The binder is mine now. Not just Mom's — mine. Every new recipe is a choice I made, a friendship I built, a place I lived.
It's getting thick. Volume one might need a volume two soon.
Grandma Donna has five volumes. I'm working on my first.
But I'm working.
The fish tacos were the headline that night, but it’s the lighter, no-fuss California recipes that have been quietly filling the middle pages of my binder — the ones I reach for on a Tuesday when Caleb is fussy and I need something on the table fast. These Cucumber Tuna Boats came from the same neighbor who pointed me toward the tacos: fresh, crisp, done in fifteen minutes, and somehow more “California” than anything I grew up eating in Virginia. They’re Caleb-adjacent too — soft avocado on the side, a little scoop of tuna he can taste — and they remind me every time I make them that the binder I’m building is made of exactly this: small, bright, chosen-on-purpose recipes from the place I actually live.
Cucumber Tuna Boats
Prep Time: 15 min | Cook Time: 0 min | Total Time: 15 min | Servings: 4
Ingredients
- 2 large English cucumbers
- 2 cans (5 oz each) solid white tuna in water, drained
- 3 tablespoons mayonnaise
- 1 tablespoon fresh lemon juice
- 2 stalks celery, finely chopped
- 2 tablespoons red onion, finely minced
- 1 tablespoon fresh dill, chopped (or 1 teaspoon dried)

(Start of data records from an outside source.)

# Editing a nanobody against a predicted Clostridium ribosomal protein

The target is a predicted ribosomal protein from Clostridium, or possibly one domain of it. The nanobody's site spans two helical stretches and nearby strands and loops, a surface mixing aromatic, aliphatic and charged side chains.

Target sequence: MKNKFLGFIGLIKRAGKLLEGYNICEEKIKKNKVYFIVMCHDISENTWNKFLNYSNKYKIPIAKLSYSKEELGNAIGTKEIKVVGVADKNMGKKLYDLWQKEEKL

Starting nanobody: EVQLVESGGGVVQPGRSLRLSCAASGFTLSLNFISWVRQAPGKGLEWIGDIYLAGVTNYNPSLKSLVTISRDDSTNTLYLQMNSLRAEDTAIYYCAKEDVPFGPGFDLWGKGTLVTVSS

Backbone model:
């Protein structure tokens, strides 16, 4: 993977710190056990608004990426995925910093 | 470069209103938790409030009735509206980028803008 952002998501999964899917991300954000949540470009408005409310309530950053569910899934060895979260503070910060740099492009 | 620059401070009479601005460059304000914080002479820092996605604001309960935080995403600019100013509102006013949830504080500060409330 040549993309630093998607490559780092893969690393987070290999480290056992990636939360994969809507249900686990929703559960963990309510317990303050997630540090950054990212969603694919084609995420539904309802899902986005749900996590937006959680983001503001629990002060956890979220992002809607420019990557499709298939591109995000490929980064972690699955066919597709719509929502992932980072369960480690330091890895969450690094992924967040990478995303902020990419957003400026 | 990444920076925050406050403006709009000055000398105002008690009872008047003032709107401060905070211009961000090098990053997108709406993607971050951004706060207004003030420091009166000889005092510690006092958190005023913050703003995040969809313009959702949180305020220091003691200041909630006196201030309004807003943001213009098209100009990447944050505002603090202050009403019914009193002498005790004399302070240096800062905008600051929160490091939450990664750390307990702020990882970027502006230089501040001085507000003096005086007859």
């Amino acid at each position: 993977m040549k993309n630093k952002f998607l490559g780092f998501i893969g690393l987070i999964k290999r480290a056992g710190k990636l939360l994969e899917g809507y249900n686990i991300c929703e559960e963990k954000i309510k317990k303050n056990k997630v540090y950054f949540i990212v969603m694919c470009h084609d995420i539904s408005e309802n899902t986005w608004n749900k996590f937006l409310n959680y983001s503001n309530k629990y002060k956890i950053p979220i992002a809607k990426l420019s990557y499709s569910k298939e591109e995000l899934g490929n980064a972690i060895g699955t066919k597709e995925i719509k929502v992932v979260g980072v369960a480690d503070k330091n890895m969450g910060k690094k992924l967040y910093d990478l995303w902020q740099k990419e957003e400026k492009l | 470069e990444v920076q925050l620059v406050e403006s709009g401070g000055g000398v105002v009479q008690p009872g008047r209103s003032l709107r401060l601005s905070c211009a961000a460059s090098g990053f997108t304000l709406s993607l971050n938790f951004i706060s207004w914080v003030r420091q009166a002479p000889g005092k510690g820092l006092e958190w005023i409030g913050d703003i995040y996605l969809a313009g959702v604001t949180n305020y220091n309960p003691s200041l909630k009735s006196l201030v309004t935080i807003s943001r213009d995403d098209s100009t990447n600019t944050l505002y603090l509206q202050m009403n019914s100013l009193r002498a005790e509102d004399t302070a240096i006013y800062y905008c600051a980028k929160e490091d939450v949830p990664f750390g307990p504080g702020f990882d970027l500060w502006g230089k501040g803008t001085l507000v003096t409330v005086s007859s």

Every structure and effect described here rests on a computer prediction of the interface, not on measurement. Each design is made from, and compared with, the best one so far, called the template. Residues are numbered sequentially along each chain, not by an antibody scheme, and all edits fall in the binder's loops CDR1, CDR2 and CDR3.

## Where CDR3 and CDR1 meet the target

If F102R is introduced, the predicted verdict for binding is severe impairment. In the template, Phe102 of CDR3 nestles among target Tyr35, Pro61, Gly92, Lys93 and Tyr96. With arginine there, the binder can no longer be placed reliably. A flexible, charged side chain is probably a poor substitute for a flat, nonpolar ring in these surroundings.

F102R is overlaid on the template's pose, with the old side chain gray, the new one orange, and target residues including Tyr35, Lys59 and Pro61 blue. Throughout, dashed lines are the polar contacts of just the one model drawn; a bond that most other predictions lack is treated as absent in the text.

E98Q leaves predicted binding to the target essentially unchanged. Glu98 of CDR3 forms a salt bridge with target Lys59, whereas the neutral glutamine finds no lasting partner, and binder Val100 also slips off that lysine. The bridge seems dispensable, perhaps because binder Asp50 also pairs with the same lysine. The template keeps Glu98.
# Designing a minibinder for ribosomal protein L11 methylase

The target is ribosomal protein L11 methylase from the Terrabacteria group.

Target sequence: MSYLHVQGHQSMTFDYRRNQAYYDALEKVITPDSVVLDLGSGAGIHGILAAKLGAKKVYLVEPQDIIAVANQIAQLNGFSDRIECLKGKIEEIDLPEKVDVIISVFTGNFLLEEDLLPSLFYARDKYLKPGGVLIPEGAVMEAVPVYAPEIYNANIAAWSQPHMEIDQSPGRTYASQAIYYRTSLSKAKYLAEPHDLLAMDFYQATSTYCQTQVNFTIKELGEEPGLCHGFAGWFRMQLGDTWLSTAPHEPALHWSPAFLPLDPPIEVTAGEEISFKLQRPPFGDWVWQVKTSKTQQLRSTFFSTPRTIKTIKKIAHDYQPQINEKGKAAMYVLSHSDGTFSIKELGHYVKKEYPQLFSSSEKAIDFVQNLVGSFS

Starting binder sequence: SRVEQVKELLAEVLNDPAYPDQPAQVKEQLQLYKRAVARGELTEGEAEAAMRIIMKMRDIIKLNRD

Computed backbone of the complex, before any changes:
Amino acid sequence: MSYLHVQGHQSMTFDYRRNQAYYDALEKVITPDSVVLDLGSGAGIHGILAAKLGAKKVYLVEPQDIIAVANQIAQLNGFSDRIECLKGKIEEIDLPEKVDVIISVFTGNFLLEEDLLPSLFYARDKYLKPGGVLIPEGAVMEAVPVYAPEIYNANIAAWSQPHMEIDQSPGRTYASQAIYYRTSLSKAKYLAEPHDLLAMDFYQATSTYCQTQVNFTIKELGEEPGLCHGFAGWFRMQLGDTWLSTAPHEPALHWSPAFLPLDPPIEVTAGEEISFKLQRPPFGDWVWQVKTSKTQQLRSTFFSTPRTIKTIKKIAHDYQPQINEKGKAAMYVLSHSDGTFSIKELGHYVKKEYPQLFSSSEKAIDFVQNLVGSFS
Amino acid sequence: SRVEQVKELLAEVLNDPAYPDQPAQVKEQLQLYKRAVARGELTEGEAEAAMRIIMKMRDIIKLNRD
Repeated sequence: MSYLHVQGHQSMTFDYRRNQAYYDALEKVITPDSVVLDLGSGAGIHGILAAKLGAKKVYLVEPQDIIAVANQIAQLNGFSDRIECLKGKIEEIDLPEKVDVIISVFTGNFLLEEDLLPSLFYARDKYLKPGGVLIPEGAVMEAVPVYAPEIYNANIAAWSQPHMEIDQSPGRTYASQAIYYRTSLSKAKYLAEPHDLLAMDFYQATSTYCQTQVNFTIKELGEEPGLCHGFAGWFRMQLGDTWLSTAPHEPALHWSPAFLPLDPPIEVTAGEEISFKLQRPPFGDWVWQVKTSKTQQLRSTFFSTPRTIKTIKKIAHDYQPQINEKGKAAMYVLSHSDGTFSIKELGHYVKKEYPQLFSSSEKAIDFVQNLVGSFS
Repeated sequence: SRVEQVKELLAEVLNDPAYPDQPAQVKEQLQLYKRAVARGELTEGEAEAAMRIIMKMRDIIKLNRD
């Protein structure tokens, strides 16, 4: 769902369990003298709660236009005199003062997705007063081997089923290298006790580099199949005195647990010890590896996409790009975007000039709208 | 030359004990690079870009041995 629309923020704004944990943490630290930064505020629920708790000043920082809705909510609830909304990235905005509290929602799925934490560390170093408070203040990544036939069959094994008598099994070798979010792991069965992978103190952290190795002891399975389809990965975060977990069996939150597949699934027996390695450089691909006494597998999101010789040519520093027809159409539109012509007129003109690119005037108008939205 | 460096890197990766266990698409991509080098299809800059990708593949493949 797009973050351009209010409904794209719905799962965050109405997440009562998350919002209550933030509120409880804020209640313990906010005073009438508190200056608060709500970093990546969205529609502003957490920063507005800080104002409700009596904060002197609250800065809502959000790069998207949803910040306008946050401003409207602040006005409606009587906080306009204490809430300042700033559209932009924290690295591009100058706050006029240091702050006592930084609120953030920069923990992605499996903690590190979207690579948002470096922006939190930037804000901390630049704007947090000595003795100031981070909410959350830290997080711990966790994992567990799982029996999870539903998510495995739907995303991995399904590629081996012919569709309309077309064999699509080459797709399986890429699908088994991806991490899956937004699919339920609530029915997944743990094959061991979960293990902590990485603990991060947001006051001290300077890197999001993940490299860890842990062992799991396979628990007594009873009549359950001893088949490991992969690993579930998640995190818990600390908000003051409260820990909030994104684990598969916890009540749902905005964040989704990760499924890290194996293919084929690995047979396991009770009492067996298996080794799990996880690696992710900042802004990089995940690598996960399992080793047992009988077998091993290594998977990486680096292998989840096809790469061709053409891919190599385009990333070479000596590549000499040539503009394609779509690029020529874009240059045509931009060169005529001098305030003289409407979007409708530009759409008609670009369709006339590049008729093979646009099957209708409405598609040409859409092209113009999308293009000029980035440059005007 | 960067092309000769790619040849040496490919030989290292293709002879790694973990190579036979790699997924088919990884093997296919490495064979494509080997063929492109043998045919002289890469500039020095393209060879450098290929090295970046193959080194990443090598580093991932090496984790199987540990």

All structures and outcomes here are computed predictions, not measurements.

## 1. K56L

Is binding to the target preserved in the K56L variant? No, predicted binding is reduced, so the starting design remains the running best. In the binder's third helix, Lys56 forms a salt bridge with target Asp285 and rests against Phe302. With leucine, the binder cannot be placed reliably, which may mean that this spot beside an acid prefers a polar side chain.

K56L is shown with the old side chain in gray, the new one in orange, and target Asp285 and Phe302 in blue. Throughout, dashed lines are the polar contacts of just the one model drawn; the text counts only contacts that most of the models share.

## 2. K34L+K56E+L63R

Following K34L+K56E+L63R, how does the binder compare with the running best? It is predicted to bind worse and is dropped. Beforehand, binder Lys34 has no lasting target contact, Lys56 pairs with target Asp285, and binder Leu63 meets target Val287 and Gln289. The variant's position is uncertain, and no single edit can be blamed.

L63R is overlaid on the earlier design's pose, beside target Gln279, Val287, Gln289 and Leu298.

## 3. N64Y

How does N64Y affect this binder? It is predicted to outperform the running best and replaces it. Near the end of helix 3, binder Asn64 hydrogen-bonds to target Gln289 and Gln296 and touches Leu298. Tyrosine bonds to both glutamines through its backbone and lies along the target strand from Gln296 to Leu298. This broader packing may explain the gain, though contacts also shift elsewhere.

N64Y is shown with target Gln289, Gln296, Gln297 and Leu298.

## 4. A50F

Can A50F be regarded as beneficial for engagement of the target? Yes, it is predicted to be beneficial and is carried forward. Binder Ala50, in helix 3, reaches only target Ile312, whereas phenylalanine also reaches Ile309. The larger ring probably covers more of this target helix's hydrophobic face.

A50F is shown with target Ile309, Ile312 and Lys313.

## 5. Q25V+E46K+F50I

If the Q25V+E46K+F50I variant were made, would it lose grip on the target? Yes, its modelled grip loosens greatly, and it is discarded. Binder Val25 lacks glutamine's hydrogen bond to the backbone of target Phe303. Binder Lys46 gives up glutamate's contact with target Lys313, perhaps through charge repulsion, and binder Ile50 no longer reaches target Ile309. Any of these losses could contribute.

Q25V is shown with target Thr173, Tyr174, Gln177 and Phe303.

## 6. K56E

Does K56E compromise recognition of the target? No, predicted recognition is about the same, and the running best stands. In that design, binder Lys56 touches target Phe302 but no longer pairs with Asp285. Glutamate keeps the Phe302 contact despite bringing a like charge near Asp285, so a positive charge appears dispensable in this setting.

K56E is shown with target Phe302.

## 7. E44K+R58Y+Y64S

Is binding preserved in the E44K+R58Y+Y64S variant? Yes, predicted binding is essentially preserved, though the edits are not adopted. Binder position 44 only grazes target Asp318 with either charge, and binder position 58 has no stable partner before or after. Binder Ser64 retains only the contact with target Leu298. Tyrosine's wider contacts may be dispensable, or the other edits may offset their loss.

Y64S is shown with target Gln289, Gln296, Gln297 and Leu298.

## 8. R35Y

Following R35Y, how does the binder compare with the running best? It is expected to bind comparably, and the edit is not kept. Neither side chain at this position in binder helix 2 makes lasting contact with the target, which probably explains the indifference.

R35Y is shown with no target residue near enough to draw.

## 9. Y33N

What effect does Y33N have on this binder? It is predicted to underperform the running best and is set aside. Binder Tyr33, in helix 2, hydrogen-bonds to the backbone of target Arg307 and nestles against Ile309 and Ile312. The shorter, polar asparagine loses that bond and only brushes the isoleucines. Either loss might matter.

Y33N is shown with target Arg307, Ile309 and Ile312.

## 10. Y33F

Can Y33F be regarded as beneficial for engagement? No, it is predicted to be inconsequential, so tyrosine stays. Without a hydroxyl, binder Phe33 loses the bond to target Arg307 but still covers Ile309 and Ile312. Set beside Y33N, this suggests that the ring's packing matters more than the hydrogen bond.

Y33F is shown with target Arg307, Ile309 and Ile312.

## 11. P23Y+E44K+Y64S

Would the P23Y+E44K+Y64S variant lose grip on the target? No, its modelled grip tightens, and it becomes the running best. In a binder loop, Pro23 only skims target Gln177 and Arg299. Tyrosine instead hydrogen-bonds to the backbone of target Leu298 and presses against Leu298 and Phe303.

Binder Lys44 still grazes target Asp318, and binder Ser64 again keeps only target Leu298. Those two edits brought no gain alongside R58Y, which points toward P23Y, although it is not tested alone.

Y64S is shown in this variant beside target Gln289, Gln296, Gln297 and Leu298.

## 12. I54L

- 1/4 teaspoon garlic powder
- Salt and black pepper to taste
- Paprika and sliced scallions, for garnish
Instructions
- Prep the cucumbers. Slice each cucumber in half lengthwise. Use a spoon to scoop out the seeds and a shallow channel down the center of each half, creating four sturdy “boats.” Pat the insides dry with a paper towel so the filling stays put.
- Make the tuna filling. In a medium bowl, combine the drained tuna, mayonnaise, lemon juice, celery, red onion, dill, and garlic powder. Stir until evenly mixed. Season generously with salt and pepper and taste to adjust.
- Fill the boats. Spoon the tuna mixture evenly into each cucumber half, mounding it slightly in the center.
- Garnish and serve. Dust each boat with a pinch of paprika and scatter sliced scallions over the top. Serve immediately, or cover and refrigerate for up to two hours before serving.
Nutrition (per serving)
Calories: 155 | Protein: 19g | Fat: 7g | Carbs: 5g | Fiber: 1g | Sodium: 330mg
About the cook who shared this
Rachel Abernathy
Week 177 of Rachel’s 30-year story
· San Diego, California
Rachel is a twenty-eight-year-old Marine wife and mom of two who has moved five times in six years and learned to cook a Thanksgiving dinner with half her cookware still in boxes. She married young, survived postpartum depression, and feeds her family of four on a junior Marine's salary with a freezer full of pre-made meals and a crockpot that has never let her down. She writes for the military spouses who are cooking dinner alone in base housing and wondering if they're enough. You are.